Thanks for sharing this window of time with us. I loved how you related browsing at the garden store to browsing at the book store.
I’m touched that you noticed the bio at the end, and that you “can identify with most.” There’s something quietly holy about recognizing ourselves in each other’s stories, even when the stories are jagged. Thank you for trusting me with that.
Such a powerful moment you shared with us here! Thank you! I needed to read this today…receive this reminder! Thank you! ❤️💜🍀🙏🌈
Rebecca, thank you. I’m really glad it found you today, the timing thing always feels a little mysterious and kind. Sending you so much love! 🧡
Alex, in your "not doing anything..." moment. You were doing something. You were being. You had a moment of everything falling into place and there you were in the moment with your fuzzy/glossy leaf.
Priceless...
I love how you said “in your ‘not doing anything…’ moment, you were doing something.” That’s the paradox I keep bumping into, the moment I stop trying to be a project, life shows up. Thank you for naming it so plainly, my friend. 🧡
Alex, this is so good: "Here’s the thing about that moment. I wasn’t doing anything. I wasn’t healing. I wasn’t growing. I wasn’t practicing mindfulness or gratitude or presence. I wasn’t optimizing my Saturday. I was just standing in a muggy warm room in winter, touching a plant that surprised me, laughing with someone I love."
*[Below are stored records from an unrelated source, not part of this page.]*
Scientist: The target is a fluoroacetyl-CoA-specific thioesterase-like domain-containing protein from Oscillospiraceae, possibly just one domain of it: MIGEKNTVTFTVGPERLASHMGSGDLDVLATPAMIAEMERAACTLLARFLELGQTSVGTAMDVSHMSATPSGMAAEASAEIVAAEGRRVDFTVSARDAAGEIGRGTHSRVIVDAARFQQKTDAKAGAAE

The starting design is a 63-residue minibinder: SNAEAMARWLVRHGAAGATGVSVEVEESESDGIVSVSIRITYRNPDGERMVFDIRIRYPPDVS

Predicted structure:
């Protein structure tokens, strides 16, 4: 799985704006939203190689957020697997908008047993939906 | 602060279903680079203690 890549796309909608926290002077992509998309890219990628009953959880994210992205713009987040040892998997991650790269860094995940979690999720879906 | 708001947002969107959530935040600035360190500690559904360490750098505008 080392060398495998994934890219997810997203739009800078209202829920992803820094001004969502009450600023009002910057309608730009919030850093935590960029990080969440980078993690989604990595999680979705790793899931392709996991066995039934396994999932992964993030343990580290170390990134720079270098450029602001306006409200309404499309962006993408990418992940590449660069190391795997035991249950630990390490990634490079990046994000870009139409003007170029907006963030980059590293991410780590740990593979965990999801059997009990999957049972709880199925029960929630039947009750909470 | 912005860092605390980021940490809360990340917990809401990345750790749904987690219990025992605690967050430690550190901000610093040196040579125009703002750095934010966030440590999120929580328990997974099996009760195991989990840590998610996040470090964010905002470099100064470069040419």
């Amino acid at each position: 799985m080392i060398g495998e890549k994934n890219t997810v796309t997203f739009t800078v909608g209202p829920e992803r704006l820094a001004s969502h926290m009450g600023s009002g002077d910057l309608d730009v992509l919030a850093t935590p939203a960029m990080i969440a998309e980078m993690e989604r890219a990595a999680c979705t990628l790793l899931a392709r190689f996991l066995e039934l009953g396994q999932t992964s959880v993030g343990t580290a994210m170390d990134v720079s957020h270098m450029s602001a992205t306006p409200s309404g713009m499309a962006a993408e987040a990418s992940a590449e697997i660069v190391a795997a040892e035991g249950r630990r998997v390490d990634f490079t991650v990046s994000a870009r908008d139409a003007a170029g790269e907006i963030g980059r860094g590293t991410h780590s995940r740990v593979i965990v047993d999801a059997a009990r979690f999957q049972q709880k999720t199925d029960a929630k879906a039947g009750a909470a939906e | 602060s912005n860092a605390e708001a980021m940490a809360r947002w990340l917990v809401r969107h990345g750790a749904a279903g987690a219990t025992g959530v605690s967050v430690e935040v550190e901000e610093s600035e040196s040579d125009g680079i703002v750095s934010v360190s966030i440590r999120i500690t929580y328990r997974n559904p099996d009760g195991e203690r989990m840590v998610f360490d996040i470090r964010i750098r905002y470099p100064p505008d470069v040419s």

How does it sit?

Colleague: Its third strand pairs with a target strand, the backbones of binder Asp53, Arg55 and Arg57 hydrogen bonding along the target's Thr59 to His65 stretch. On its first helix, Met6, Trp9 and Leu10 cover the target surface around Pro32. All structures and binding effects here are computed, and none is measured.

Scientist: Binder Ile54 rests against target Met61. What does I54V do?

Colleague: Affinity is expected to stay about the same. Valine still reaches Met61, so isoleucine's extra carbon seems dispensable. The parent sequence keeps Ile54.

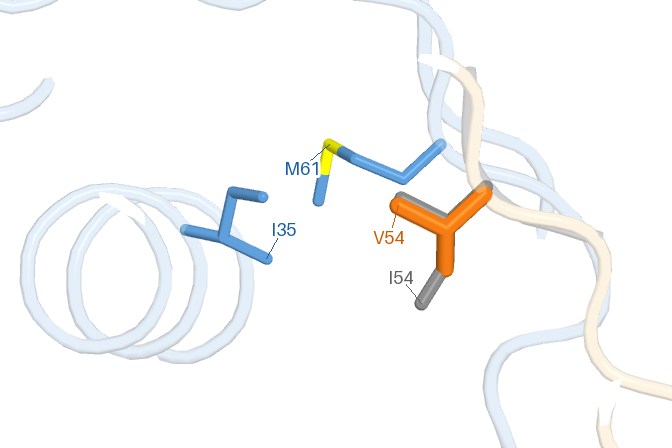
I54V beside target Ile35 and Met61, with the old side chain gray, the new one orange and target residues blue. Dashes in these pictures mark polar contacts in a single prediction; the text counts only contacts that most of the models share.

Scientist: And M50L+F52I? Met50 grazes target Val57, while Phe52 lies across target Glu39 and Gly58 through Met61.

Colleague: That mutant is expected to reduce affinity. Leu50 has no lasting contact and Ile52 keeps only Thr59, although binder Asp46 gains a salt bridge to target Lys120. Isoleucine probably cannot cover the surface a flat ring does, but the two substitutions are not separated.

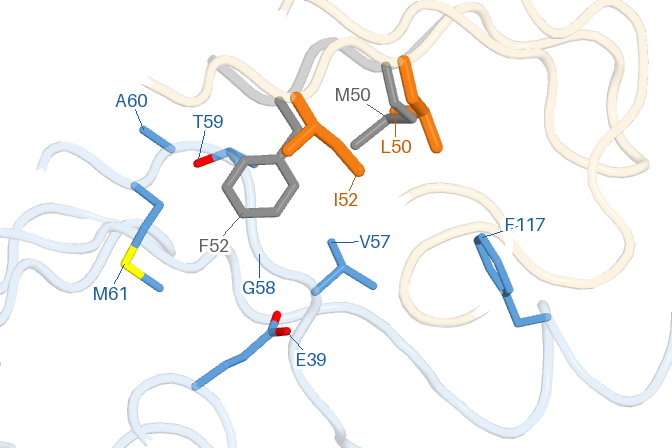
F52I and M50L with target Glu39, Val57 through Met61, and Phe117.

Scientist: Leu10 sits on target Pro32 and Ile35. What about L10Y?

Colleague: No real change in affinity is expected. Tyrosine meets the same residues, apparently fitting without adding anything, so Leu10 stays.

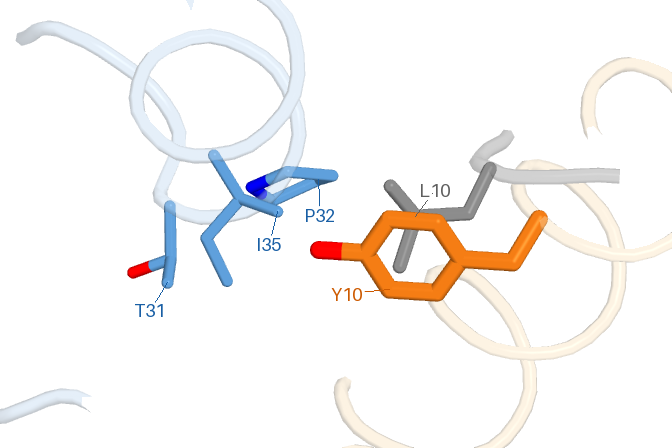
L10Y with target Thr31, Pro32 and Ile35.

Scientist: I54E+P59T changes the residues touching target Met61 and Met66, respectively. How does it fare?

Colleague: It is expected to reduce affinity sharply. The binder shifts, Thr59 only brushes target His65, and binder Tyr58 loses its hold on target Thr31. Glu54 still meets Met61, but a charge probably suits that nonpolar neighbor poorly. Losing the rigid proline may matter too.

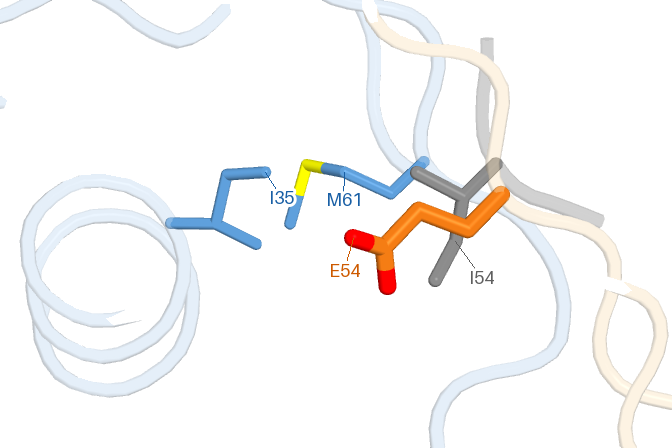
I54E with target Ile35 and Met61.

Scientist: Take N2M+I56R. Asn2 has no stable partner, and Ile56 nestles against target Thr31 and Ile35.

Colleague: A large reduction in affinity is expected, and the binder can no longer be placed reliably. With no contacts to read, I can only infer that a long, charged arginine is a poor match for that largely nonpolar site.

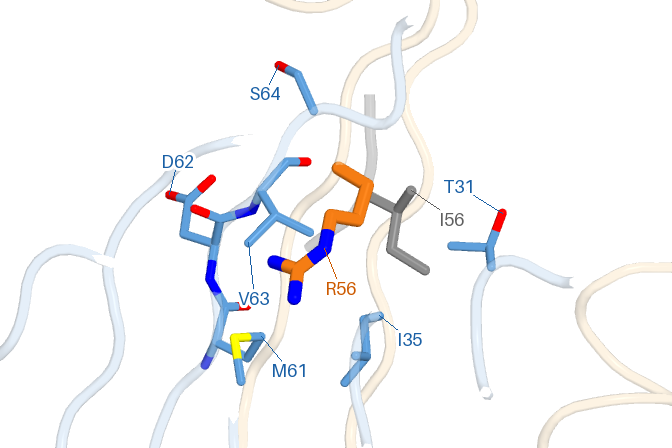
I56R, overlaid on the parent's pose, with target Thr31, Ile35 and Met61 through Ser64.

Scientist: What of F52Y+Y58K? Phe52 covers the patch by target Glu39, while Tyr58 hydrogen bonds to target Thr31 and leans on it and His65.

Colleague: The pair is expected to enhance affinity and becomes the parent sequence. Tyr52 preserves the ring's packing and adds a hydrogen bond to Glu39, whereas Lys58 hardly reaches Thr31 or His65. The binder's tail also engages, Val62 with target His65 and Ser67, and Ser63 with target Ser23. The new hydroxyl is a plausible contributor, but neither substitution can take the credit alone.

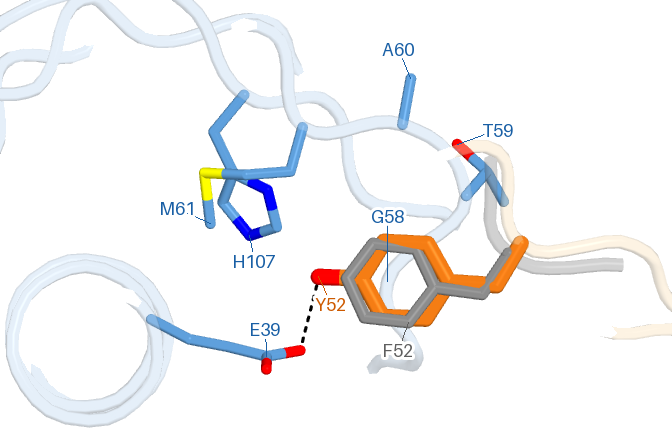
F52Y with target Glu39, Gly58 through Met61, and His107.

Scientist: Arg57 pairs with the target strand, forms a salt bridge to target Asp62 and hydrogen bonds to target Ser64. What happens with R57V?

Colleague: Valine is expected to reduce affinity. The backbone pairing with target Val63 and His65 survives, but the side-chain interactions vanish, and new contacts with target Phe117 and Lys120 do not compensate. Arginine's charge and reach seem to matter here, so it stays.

Seeing your essays each week, I feel like I can exhale. You are giving us language that invites us to say to ourselves, "I'm not a work-in-progress. I am just me. And that is good." There's permission that many of us can't seem to give ourselves (I am speaking of me), yet reading things like this remind me that it really is about the moment-to-moment connections when I feel most fulfilled: I'm not "doing" anything specific, not thinking about anything, not doing research, not analyzing, not going to therapy or doing one of the myriad things people label as "self-care" (which, I really hate that word, anyway).
Like your connection with this plant (I adore plants, too - I think I have over 2 dozen houseplants, and they are my "green babies"), I can just allow whatever this moment is to be what it is. And there is such freedom and satisfaction in that.
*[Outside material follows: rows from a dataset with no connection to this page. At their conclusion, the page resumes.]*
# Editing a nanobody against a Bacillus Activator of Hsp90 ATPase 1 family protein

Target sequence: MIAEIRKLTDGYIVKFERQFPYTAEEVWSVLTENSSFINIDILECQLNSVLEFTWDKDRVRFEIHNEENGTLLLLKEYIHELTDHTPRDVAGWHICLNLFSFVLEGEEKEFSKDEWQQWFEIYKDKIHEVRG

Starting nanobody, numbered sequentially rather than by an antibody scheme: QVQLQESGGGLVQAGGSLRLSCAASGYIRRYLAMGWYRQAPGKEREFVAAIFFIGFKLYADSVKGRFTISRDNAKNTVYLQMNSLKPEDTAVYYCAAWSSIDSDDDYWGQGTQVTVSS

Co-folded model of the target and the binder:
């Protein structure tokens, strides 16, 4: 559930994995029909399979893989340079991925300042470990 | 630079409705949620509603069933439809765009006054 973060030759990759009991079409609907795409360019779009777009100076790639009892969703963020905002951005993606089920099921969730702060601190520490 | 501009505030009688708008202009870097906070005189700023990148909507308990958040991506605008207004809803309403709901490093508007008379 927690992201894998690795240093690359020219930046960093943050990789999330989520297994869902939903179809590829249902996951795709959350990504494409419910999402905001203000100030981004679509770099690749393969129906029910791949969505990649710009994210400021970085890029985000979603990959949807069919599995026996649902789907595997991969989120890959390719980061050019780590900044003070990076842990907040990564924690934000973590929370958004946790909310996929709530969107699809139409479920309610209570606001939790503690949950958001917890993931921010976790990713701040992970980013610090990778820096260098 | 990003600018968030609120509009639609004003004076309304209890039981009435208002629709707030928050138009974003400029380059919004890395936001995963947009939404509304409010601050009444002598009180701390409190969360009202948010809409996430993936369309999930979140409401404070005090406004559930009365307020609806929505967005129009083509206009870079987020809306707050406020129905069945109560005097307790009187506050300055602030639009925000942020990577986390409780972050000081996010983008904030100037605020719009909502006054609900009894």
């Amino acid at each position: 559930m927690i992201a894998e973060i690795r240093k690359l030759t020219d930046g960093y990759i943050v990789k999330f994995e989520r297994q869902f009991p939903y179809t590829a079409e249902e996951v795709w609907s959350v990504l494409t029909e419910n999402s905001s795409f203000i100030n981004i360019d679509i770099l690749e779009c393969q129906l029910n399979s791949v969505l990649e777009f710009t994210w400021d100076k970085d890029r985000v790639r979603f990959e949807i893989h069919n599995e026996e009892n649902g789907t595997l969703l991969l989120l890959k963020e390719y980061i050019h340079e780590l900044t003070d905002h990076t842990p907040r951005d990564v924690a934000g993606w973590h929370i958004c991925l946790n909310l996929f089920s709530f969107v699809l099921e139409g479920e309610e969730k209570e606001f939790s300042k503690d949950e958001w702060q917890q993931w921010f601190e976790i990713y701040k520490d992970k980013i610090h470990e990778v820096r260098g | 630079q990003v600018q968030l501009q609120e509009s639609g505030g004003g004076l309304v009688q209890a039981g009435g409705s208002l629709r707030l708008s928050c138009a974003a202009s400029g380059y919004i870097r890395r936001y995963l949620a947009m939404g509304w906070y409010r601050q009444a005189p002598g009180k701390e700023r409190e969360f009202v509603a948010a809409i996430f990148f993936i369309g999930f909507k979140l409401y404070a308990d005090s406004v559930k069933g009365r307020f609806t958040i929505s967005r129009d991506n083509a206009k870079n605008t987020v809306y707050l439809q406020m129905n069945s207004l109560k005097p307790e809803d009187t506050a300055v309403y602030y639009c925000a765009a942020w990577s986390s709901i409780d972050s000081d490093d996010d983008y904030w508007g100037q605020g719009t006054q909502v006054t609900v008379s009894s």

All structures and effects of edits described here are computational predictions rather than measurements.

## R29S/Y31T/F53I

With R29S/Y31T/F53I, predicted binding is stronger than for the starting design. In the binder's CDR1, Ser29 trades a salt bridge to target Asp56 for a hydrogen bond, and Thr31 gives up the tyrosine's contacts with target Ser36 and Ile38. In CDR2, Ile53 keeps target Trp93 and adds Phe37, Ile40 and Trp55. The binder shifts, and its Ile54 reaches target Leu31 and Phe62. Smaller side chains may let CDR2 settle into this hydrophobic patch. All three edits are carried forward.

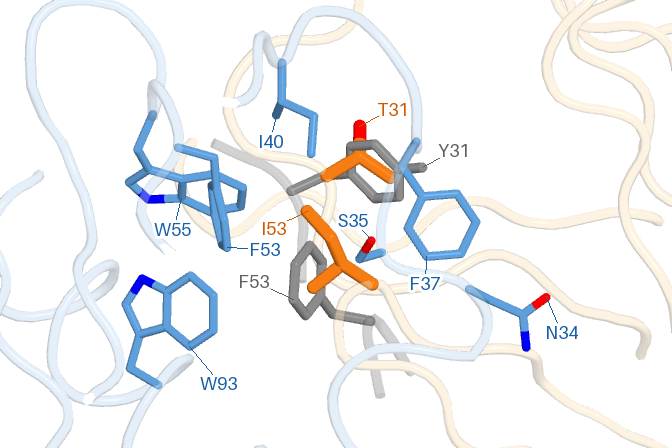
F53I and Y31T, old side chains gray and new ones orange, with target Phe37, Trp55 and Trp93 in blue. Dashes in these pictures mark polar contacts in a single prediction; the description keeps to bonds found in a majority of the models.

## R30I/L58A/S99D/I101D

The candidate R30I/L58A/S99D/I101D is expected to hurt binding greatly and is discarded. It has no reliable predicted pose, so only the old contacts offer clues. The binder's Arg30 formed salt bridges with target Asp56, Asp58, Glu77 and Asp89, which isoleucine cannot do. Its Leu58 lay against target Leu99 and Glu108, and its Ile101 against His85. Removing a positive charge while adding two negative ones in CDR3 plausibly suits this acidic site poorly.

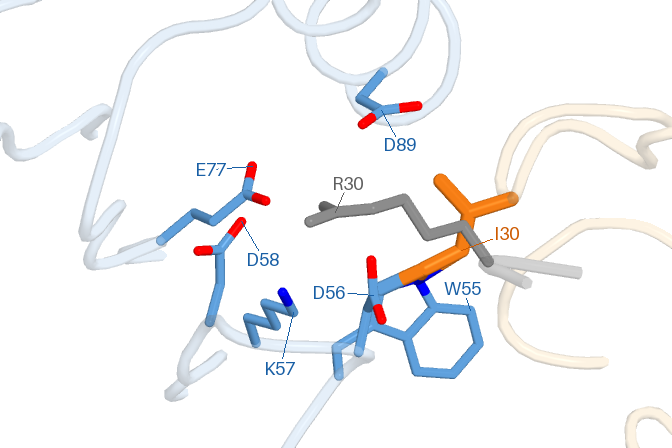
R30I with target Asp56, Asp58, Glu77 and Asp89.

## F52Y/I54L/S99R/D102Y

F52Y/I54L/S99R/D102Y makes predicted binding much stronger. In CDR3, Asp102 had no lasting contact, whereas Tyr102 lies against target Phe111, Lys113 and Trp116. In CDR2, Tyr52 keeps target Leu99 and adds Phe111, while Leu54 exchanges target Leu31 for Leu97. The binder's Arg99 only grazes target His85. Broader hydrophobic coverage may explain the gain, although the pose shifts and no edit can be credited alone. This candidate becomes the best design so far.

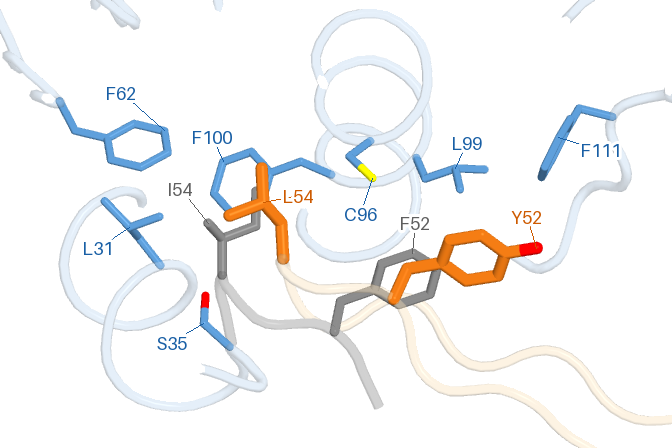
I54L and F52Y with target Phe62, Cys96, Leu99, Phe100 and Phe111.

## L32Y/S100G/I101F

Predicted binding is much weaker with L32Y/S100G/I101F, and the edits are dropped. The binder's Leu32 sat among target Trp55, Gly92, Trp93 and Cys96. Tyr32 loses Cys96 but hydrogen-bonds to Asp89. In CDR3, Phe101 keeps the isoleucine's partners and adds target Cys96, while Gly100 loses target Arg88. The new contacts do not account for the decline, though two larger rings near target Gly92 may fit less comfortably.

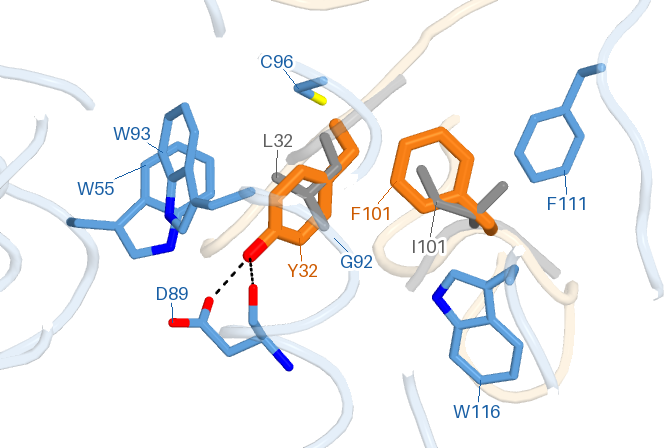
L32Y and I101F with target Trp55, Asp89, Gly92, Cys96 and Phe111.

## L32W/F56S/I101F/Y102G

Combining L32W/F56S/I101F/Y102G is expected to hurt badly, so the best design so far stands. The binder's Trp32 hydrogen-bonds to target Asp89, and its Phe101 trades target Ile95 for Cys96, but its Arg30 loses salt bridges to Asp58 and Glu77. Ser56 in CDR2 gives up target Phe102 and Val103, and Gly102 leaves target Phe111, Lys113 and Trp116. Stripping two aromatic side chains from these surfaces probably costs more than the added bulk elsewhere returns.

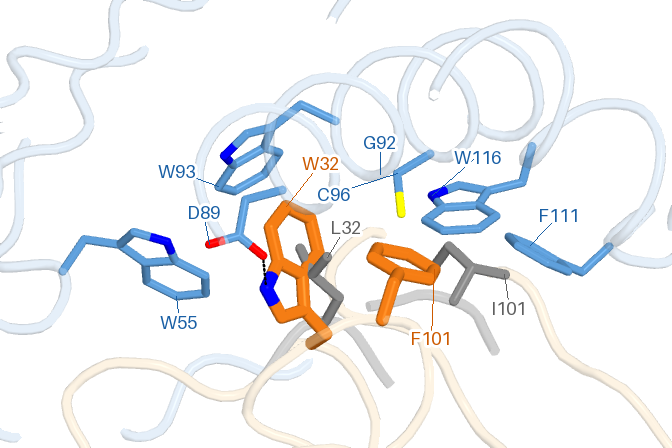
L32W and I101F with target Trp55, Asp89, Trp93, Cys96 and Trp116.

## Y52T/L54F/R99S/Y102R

I smiled so big at “green babies.” Of course you have over two dozen. That tracks.
There is something about tending plants that feels like the opposite of optimizing. They are not trying to become better leaves. They are just leaning toward the light. I think that is what I felt in that muggy room too. Not a lesson. Not a breakthrough. Just a small lean toward aliveness.
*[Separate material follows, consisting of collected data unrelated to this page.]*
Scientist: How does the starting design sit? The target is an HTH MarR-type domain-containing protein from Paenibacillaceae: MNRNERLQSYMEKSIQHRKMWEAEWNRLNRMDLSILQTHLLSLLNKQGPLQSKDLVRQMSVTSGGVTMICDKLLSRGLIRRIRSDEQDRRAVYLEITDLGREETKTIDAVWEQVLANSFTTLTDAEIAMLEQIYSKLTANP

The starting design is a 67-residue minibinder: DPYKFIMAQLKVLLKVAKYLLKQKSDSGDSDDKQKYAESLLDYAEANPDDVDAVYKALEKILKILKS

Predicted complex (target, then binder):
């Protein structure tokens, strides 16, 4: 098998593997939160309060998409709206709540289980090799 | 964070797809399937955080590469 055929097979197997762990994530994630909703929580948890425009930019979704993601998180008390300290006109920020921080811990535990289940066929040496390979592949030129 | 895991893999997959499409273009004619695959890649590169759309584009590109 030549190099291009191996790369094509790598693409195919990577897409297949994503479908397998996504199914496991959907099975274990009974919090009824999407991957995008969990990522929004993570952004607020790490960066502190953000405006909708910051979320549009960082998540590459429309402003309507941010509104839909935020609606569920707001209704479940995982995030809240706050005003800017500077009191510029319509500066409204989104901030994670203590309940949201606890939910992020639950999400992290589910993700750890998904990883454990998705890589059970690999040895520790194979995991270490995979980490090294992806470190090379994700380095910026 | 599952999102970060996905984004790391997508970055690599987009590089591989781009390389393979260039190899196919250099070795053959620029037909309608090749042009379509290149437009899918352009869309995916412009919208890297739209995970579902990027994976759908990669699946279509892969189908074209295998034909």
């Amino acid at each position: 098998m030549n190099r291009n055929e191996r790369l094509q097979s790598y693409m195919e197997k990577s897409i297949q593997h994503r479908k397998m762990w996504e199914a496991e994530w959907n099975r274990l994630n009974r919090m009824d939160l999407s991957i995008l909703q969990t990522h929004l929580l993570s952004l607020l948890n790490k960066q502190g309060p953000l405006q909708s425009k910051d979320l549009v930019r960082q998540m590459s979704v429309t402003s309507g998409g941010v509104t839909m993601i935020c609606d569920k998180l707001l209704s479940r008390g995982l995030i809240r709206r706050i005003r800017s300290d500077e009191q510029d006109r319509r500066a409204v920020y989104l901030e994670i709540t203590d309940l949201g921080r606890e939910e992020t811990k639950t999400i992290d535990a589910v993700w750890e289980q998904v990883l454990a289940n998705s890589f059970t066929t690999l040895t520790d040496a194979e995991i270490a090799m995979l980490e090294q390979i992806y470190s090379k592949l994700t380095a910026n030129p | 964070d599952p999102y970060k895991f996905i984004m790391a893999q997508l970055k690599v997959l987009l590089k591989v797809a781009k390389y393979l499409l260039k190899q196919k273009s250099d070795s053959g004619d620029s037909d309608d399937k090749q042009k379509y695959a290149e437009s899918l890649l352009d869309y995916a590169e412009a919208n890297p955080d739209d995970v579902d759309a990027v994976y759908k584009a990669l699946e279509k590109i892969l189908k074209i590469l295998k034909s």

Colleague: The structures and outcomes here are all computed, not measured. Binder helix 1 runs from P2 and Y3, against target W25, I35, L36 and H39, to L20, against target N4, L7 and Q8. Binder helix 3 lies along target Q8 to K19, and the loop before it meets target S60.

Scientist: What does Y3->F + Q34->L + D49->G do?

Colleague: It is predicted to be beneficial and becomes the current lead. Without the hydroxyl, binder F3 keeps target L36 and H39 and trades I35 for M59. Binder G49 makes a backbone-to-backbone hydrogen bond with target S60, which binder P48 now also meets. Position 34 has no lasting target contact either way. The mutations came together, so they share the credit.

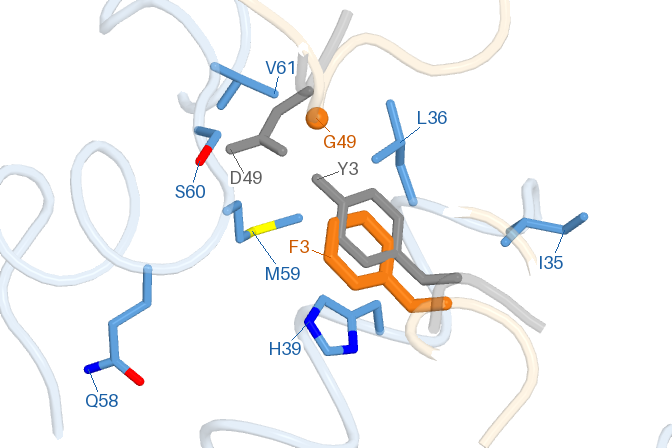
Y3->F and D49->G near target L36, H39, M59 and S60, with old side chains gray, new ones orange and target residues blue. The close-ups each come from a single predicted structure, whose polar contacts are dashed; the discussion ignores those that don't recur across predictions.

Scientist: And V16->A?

And I love that you named the permission piece. So many of us are fluent in effort. Permission is the harder language. Your comment feels like you are practicing permission in real time. 🧡
'We’re treating ourselves like a renovation project instead of a home. Always another thing to fix before we’re allowed to live in it.' So, so true!
Yes. Thank you for pulling that line out. The “renovation project vs a home” thing is one of those metaphors that tells on me, in the best way. Like, how often am I living in my life, and how often am I standing in the doorway holding a clipboard.
I love this, Alexander. Thanks for the lift this morning.
Thank you for being here, Sue 🧡
My pleasure.
Huzzah! You just summed up my entire memoir in a one perfect essay. The unconditional peace I’ve felt since “stopping” (stopping chasing cures, stopping self-help, stopping self-actualization) is so remarkable and soft that if I’d known all along it was that easy, I’d have dropped the schtick many years ago. I love how Rupert Spira says it, “If we want to learn to live without suffering, we first have to learn to live with it. When suffering is welcomed so completely that there is not the slightest resistance to it, what we were seeking, by trying to get rid of it, is revealed at its heart.”